* _Work to be completed_: Each line below from the one containing "F23->N, with the" through the one containing "Trial 5. With" is to be given again exactly, and no line outside that span.

+++++

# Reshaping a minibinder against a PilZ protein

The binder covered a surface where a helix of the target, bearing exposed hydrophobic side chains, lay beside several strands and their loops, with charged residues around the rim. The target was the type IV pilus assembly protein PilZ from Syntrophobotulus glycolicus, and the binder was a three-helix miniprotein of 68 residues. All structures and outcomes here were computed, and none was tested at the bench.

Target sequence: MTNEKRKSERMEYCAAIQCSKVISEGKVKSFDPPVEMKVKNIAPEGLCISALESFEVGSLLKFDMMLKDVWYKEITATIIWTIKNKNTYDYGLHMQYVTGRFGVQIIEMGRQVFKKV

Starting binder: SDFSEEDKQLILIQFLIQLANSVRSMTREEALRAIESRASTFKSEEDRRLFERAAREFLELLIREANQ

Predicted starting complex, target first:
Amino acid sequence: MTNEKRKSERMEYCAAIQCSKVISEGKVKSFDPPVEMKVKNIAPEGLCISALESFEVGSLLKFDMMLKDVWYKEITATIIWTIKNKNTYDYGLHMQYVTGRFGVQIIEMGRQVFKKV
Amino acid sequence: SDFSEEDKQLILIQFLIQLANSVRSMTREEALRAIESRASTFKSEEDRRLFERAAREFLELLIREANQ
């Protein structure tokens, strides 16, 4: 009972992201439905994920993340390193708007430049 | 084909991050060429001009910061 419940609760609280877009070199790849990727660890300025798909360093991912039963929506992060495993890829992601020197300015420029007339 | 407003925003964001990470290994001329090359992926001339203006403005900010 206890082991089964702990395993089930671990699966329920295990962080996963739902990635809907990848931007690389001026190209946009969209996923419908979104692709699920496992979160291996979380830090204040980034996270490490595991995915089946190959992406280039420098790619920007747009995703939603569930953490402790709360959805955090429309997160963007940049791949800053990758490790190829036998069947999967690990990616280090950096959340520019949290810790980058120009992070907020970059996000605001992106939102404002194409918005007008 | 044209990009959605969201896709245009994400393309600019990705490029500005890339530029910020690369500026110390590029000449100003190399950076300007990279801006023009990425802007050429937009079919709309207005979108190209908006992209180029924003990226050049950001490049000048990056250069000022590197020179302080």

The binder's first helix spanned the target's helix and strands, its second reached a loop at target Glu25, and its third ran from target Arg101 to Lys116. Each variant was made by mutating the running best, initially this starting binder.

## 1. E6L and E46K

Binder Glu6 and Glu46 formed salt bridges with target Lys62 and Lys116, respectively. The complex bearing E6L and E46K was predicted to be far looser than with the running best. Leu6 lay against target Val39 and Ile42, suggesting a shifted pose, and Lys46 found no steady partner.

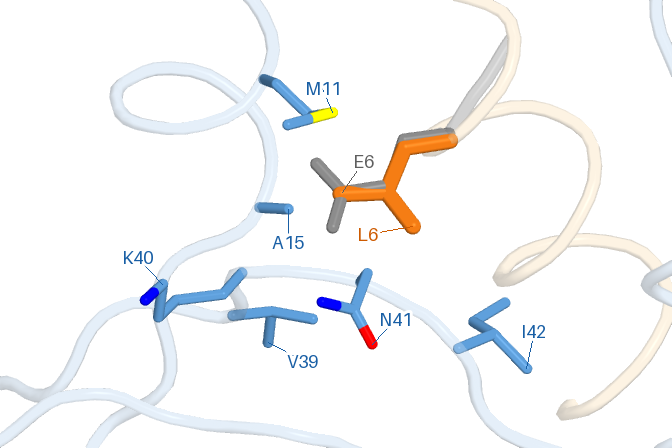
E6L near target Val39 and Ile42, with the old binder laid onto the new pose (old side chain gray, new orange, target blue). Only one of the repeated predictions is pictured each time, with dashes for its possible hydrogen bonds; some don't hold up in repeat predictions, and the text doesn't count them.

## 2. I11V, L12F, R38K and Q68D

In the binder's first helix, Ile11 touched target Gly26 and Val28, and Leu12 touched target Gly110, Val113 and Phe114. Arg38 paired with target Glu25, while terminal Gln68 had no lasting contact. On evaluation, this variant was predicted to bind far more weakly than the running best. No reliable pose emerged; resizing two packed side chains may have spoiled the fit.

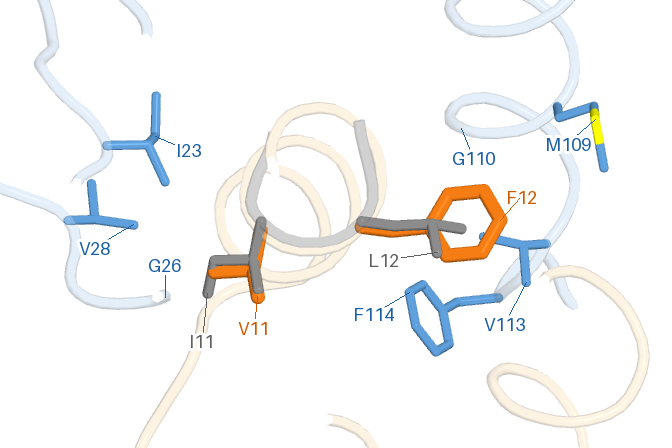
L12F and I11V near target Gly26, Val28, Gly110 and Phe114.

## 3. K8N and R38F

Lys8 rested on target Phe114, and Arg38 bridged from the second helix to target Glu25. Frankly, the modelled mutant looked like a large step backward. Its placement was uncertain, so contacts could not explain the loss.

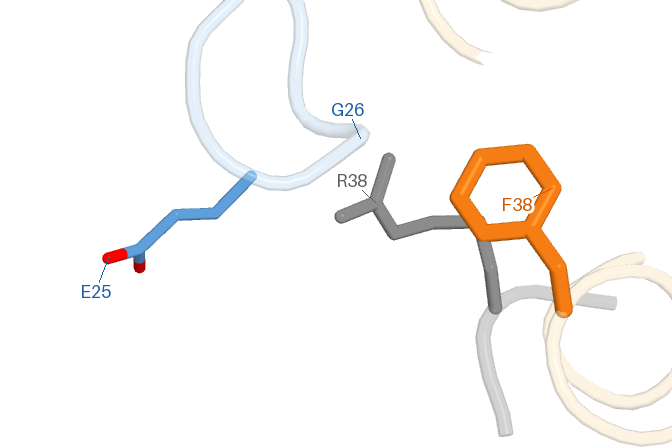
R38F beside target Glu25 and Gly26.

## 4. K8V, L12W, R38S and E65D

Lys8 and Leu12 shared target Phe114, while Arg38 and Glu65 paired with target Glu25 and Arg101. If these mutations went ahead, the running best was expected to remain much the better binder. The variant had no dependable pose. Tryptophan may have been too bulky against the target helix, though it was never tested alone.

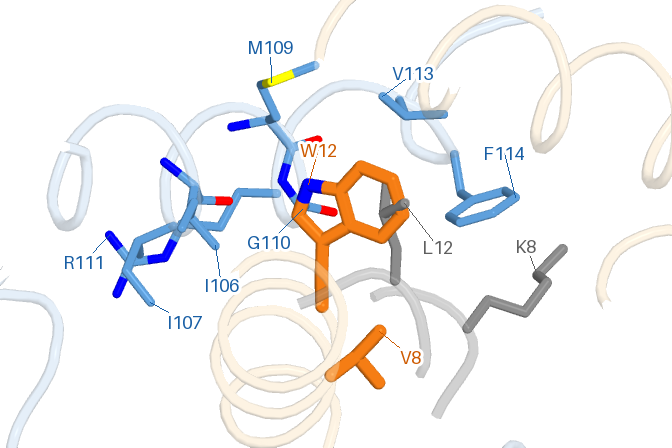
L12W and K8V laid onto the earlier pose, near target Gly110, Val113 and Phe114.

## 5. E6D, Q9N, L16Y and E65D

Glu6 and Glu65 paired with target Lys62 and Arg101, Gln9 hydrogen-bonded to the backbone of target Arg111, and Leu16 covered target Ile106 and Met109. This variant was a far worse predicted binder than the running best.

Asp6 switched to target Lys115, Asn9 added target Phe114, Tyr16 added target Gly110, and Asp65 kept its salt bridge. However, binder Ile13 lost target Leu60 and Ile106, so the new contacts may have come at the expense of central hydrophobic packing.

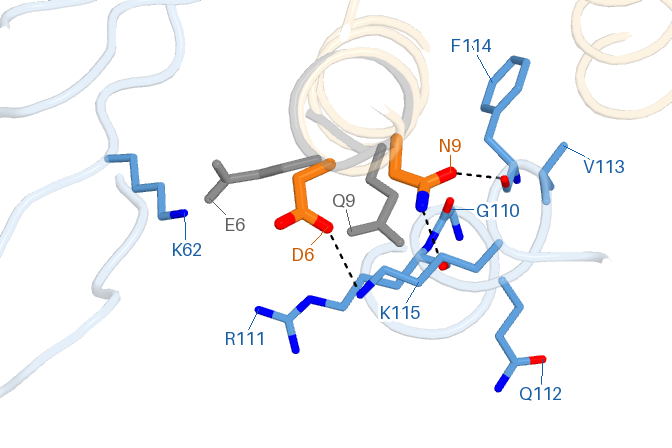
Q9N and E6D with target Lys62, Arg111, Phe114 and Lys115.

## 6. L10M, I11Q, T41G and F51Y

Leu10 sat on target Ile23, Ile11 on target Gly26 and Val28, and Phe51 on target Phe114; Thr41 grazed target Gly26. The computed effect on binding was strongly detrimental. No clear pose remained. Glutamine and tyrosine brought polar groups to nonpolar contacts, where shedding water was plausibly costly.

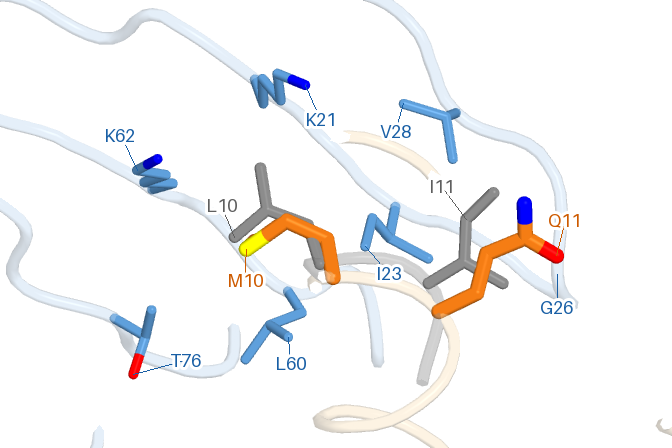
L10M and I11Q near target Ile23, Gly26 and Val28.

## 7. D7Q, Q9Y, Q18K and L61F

+++++

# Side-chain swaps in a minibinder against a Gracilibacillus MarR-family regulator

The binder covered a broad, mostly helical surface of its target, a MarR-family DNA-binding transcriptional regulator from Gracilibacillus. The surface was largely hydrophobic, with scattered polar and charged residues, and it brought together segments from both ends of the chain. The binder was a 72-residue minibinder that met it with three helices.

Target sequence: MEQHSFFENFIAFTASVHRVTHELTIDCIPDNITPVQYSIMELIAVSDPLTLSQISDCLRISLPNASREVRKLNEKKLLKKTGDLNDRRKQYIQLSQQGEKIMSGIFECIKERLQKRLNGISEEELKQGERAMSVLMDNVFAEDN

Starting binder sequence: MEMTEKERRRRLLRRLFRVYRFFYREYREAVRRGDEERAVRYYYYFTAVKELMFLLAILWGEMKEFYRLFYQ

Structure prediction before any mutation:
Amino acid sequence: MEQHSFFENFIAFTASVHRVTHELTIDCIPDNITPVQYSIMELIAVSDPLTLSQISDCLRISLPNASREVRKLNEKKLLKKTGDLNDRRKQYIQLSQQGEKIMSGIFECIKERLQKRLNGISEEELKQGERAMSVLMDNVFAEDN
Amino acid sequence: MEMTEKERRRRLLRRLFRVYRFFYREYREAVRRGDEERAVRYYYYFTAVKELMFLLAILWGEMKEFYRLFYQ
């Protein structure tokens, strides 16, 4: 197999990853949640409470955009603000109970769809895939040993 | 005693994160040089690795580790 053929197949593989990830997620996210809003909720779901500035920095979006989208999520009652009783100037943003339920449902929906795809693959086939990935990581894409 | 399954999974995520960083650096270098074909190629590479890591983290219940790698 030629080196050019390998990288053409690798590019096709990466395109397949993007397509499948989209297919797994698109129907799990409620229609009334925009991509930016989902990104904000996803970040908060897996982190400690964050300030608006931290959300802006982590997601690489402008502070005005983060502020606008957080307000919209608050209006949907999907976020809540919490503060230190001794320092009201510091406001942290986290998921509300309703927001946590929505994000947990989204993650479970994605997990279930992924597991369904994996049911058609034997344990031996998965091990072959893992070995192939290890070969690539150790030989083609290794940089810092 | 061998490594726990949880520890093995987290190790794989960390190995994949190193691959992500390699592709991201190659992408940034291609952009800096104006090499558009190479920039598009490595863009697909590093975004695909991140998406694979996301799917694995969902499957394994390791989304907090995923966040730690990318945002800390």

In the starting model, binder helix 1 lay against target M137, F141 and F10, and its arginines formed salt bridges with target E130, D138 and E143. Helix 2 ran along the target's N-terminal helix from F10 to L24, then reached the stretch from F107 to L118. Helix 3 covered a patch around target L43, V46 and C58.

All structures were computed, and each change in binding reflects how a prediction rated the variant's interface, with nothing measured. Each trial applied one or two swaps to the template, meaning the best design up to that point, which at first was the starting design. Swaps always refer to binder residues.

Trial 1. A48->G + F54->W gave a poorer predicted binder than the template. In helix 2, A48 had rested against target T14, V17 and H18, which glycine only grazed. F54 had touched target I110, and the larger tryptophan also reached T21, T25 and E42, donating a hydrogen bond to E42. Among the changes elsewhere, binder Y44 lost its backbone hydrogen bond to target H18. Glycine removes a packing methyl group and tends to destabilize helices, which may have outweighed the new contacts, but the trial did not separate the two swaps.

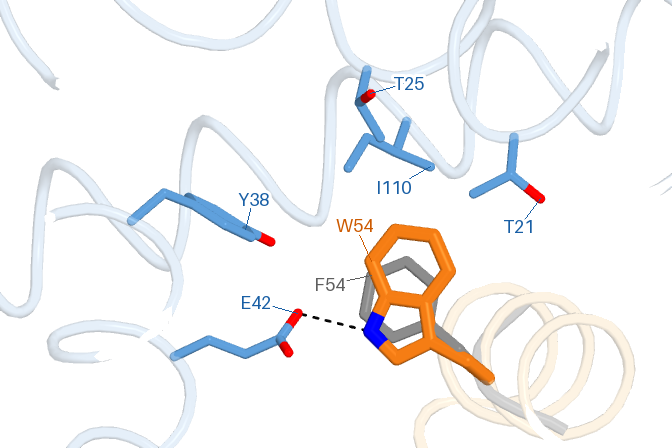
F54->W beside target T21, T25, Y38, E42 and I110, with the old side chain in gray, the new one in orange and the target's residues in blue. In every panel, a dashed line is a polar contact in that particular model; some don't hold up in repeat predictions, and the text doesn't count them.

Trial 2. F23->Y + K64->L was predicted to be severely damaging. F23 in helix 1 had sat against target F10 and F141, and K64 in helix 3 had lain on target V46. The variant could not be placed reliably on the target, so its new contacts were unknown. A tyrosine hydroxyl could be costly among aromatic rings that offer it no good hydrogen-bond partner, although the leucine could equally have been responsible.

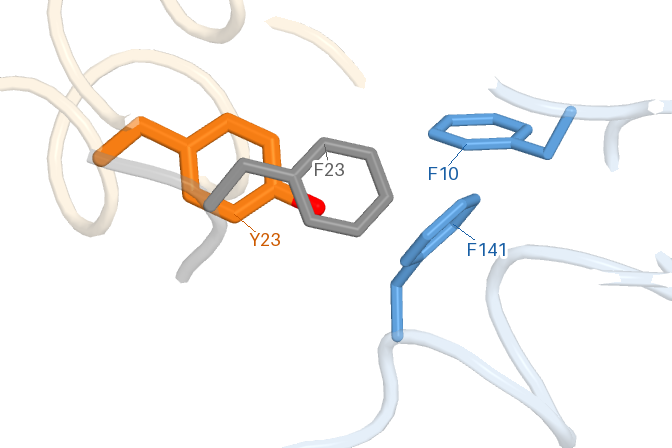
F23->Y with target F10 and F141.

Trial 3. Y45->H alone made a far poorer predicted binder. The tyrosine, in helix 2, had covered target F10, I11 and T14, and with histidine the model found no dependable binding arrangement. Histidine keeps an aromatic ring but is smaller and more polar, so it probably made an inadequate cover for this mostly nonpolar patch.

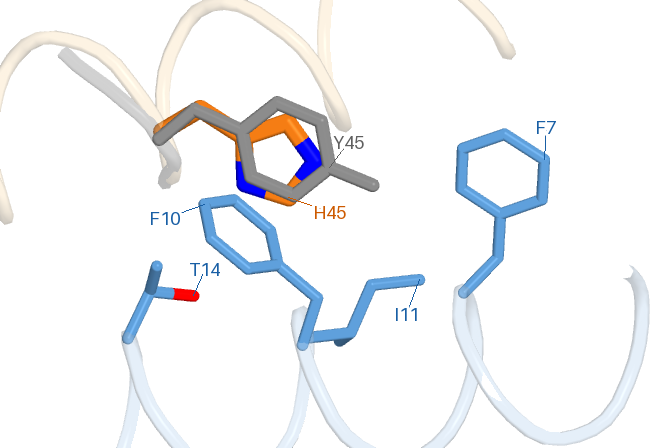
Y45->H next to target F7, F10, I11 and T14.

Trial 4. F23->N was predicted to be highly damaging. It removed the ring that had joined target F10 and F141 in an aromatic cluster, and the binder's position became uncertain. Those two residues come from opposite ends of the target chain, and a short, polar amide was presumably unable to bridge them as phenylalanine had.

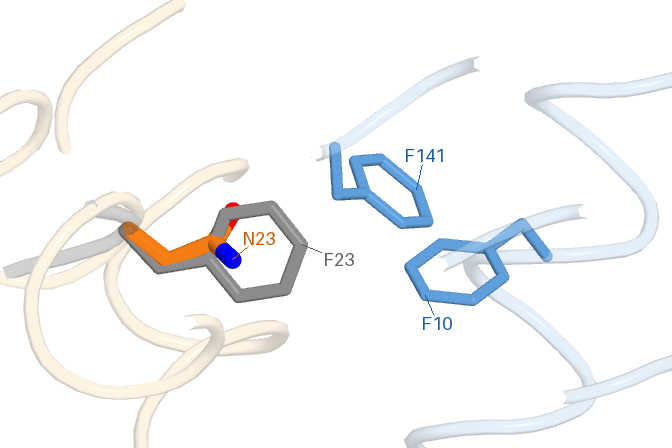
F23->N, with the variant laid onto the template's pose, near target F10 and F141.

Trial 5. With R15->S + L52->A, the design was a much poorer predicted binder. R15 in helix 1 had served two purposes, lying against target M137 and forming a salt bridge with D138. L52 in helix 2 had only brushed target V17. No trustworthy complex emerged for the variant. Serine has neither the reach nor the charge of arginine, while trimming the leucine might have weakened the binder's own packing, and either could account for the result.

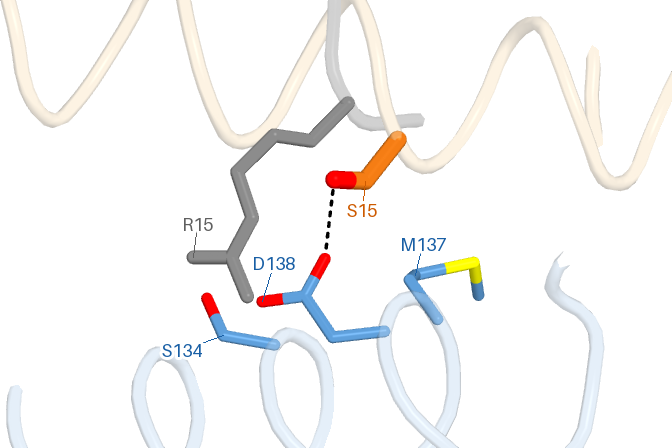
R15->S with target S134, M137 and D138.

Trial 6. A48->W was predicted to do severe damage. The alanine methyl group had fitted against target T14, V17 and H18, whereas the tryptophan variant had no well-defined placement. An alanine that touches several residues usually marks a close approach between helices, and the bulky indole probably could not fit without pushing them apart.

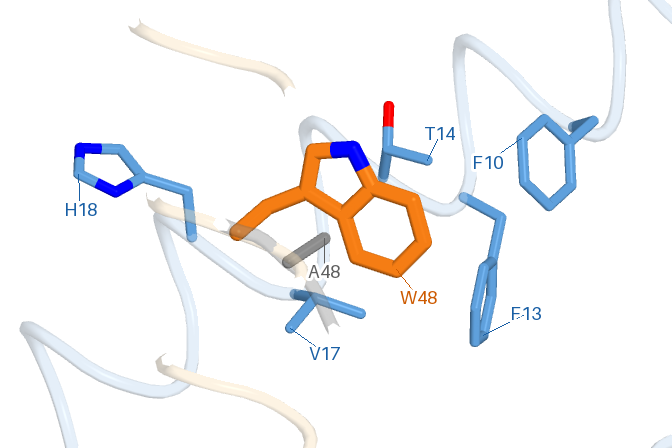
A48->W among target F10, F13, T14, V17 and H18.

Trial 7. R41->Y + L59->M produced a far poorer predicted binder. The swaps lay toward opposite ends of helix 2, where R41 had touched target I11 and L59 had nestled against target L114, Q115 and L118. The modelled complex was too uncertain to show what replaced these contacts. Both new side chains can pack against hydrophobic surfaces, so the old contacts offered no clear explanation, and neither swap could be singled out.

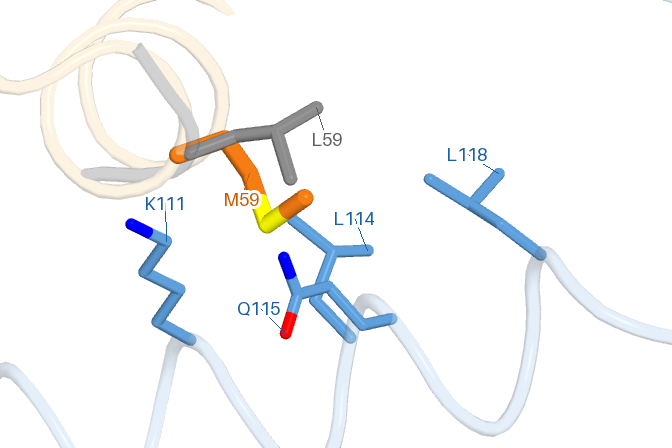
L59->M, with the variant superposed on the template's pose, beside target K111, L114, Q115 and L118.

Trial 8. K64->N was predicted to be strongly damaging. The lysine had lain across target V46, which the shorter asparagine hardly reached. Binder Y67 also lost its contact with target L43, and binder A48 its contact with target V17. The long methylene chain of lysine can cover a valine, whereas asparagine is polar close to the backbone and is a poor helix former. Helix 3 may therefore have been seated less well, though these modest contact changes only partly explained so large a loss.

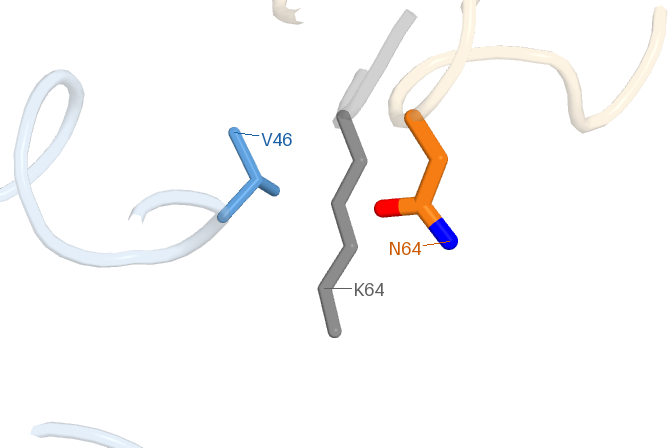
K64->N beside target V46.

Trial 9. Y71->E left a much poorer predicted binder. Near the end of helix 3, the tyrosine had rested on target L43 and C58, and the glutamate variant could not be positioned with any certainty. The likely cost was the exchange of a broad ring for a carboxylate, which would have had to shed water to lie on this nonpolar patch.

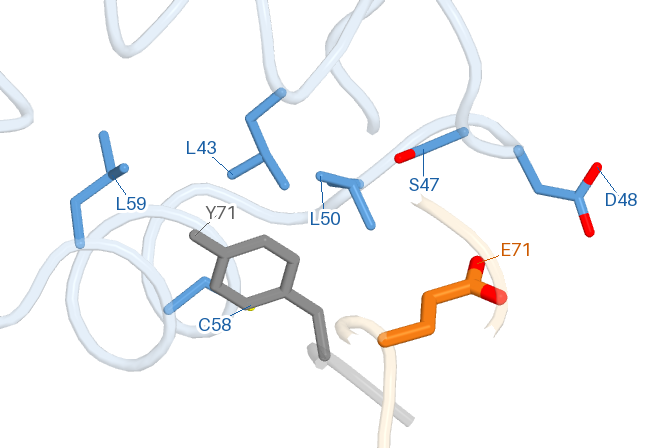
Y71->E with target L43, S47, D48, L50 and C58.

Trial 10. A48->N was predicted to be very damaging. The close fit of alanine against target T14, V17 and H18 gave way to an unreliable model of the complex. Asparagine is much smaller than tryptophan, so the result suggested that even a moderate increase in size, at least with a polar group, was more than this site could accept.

+++++

* _Completed exercise_:
F23->N, with the variant laid onto the template's pose, near target F10 and F141.

Trial 5. With R15->S + L52->A, the design was a much poorer predicted binder. R15 in helix 1 had served two purposes, lying against target M137 and forming a salt bridge with D138. L52 in helix 2 had only brushed target V17. No trustworthy complex emerged for the variant. Serine has neither the reach nor the charge of arginine, while trimming the leucine might have weakened the binder's own packing, and either could account for the result.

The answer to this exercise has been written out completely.